As we circled the island, we talked to a couple of idle police in their drifting boat. They explained Nangka Island's restriction was because there were signs of treasure on it and there was a secure archaeological dig going on, therefore no visitors allowed. That explained it. The history of this area of the globe is saturated in intrigue.
Early European countries battled for domination here to control trade and procurement of riches which included precious spices among others. Add to that a pervasion of Asian pirates. Ships were constantly being sacked and bootie taken. They were truly swashbuckling days.

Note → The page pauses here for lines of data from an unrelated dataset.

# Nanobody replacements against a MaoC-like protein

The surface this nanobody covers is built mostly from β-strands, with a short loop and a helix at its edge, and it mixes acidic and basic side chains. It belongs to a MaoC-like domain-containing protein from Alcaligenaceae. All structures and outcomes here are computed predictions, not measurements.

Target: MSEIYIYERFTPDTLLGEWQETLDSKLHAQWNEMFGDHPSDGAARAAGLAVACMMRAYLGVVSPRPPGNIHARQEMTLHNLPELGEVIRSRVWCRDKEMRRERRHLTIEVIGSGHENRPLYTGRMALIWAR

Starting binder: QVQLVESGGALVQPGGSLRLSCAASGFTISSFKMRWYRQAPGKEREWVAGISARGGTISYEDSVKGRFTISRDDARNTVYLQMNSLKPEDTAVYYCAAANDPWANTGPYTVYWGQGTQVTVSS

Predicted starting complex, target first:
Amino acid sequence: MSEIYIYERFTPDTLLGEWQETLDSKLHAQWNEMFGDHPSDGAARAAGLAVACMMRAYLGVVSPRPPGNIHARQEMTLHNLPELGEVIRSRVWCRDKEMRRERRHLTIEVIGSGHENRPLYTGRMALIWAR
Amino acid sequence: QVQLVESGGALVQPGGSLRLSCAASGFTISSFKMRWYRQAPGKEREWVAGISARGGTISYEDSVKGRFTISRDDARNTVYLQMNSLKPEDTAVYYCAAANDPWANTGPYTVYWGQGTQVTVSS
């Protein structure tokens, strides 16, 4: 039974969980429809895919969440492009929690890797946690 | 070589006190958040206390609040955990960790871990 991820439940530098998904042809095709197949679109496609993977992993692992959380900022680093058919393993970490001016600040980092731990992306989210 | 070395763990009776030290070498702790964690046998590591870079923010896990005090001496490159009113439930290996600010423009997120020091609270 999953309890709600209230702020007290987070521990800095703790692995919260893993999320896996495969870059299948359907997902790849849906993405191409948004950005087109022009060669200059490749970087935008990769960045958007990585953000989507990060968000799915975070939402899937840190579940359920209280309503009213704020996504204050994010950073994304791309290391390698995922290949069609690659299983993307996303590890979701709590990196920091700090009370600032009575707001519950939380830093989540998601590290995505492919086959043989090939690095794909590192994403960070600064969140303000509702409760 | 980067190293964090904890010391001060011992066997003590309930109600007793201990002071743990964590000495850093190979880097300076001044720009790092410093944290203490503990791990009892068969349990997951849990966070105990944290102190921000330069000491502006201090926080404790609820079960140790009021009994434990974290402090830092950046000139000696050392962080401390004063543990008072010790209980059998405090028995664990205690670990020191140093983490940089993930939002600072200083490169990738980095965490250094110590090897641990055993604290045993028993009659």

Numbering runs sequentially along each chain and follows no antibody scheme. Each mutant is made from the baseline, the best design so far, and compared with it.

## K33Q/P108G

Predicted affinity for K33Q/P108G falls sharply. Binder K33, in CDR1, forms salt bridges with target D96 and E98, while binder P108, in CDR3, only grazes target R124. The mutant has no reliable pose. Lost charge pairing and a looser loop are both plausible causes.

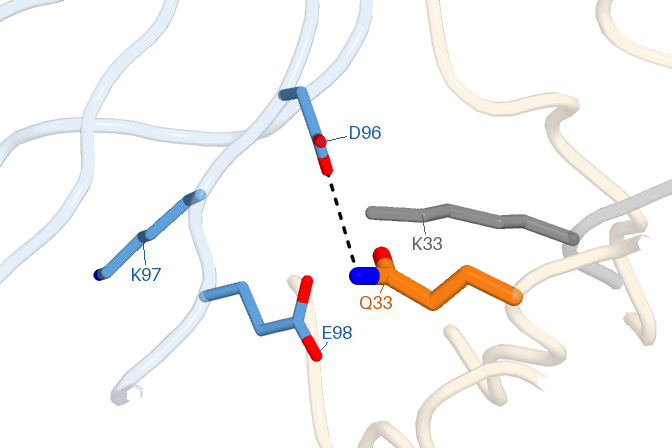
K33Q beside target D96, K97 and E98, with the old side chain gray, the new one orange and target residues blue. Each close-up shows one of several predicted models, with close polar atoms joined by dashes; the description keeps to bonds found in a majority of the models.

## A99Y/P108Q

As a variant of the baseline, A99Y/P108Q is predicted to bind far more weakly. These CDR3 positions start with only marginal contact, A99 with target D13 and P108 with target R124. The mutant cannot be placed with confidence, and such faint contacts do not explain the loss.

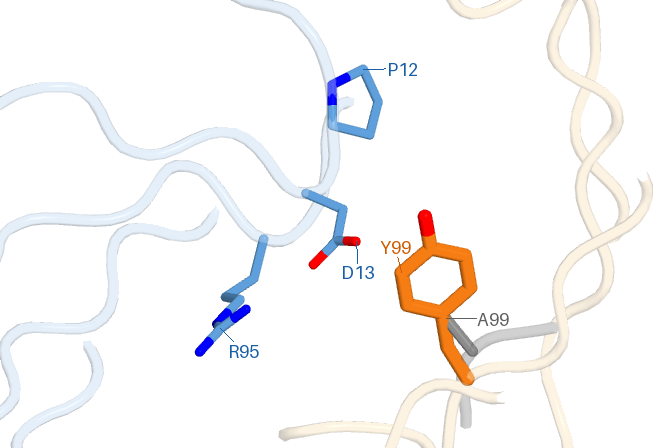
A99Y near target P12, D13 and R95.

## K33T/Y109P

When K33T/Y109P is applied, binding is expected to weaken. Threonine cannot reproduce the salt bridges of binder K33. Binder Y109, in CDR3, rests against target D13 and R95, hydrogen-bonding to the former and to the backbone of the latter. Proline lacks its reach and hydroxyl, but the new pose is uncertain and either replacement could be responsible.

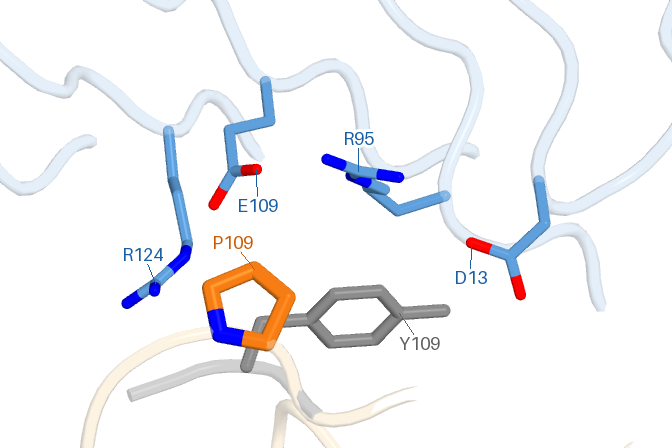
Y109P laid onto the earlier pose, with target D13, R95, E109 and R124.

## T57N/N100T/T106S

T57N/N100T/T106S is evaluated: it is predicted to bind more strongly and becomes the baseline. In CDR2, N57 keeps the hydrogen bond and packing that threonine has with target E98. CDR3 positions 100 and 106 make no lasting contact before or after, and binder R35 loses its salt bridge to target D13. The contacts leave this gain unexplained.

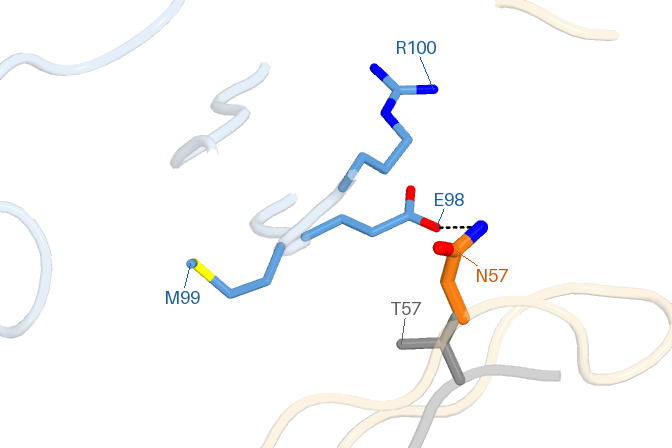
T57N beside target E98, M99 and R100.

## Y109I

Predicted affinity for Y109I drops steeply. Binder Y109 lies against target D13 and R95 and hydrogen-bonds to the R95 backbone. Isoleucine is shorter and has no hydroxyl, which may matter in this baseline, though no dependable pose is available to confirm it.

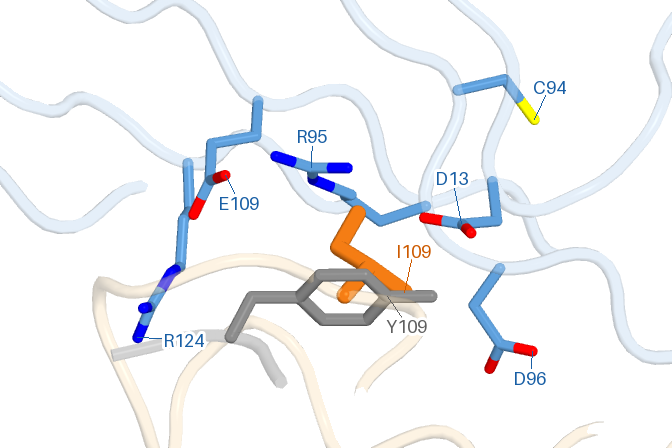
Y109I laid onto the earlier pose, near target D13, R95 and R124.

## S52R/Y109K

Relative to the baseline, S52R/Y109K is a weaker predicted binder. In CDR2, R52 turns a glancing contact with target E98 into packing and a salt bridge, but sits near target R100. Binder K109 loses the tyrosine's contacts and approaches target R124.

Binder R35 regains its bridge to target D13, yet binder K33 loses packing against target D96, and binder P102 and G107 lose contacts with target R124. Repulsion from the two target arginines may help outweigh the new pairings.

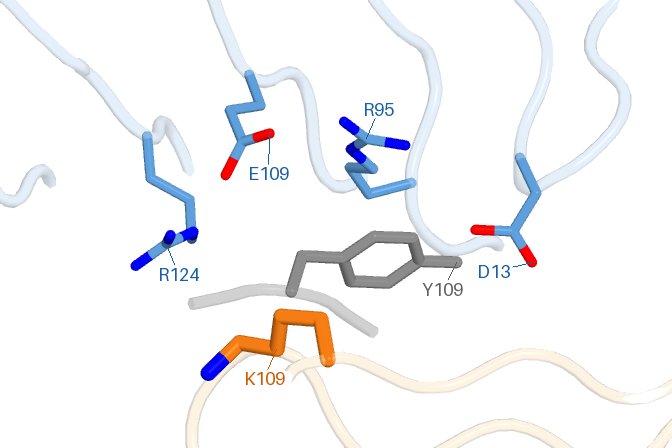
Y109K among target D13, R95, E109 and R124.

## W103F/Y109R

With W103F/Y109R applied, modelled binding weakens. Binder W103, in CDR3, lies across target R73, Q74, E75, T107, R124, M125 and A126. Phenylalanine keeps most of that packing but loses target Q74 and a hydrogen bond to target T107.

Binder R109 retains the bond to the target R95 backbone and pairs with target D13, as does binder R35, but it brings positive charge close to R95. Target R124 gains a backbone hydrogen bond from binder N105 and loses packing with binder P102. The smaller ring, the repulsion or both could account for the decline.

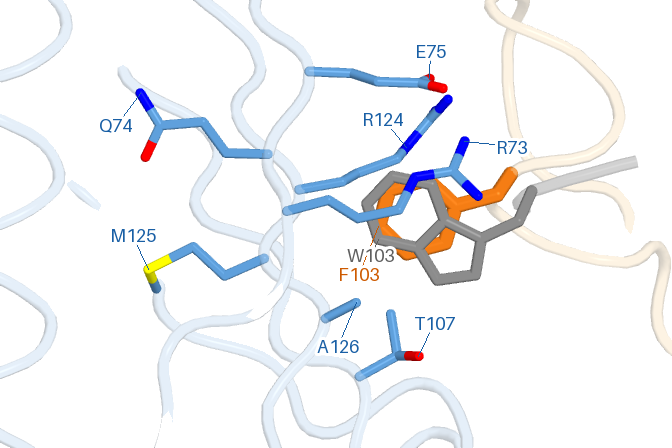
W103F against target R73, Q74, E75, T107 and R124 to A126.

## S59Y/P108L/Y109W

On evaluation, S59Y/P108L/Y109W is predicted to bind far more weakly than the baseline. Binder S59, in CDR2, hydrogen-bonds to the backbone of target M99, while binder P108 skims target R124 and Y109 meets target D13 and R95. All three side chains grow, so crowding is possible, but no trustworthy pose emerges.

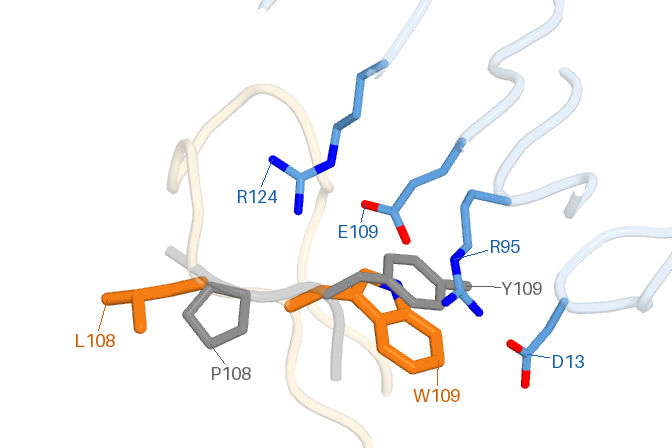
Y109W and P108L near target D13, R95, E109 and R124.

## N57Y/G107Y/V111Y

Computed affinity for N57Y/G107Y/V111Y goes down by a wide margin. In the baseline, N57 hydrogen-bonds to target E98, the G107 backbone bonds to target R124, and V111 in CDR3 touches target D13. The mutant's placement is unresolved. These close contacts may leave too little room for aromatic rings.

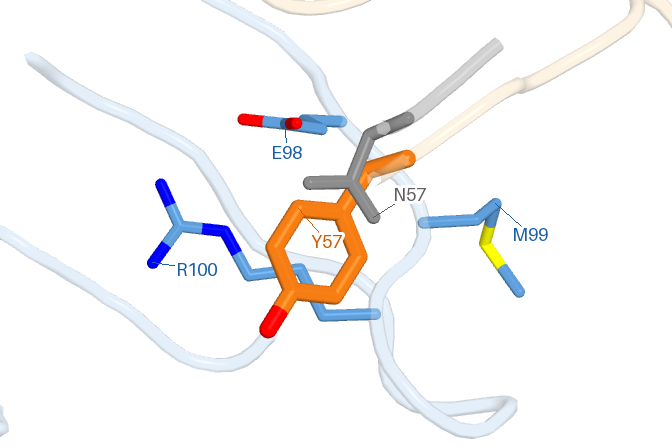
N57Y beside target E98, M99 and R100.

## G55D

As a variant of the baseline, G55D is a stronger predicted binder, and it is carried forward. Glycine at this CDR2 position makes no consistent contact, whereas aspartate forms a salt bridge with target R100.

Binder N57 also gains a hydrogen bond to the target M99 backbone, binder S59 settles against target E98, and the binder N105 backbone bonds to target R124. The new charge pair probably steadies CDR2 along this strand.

The indolent floating police then told us that perhaps we should head over to "that island" pointing to the 1 with the lighthouse. "Many mangoes" they said. Right, that's a good enough reason. So off we went to Undan Island in the dinghy. There we were met by the caretaker who said it was fine to take some mangoes and to walk up to the top for a view.
As we were collecting mangoes, the caretaker came along and insisted on helping. He knew the best tasting ones. After 2 big bags full, we said "No more!" Then as Jordan asked for a sprouting coconut that lay under a coconut tree (at that stage of sprout, the inside is our favourite coconut that the South Pacific Islanders call nafara) he said sure and then disappeared. He came back with 3 more nafaras. So in spite of being swashbuckled by the other islanders, we found treasures of our own!
Back at Sea Turtle, with just a hint of breeze to subdue the heat, we had dinner in the cockpit while the birds chirped and the brilliant orange sun sunk below the horizon, making it a perfect evening...
...until we were rudely awoken at 22:30 by a loud siren and a searchlight on Sea Turtle. Jordan jumped up and some other police told us to "Move! Now! Far away!" We tried to explain it was dangerous to move a sailboat in the dark in unfamiliar waters. But they insisted. So with a bit of guidance from them, we carefully moved Sea Turtle a short distance to N02°06.330' E102°20.535', 2 islands away from the island where the buried treasure might be. After all, we might be pirates!!
As we moved to relocate, we were given a light show from a storm cell not far away. The lightning bolts had a beautiful and unusual orange tinge from the smoky haze.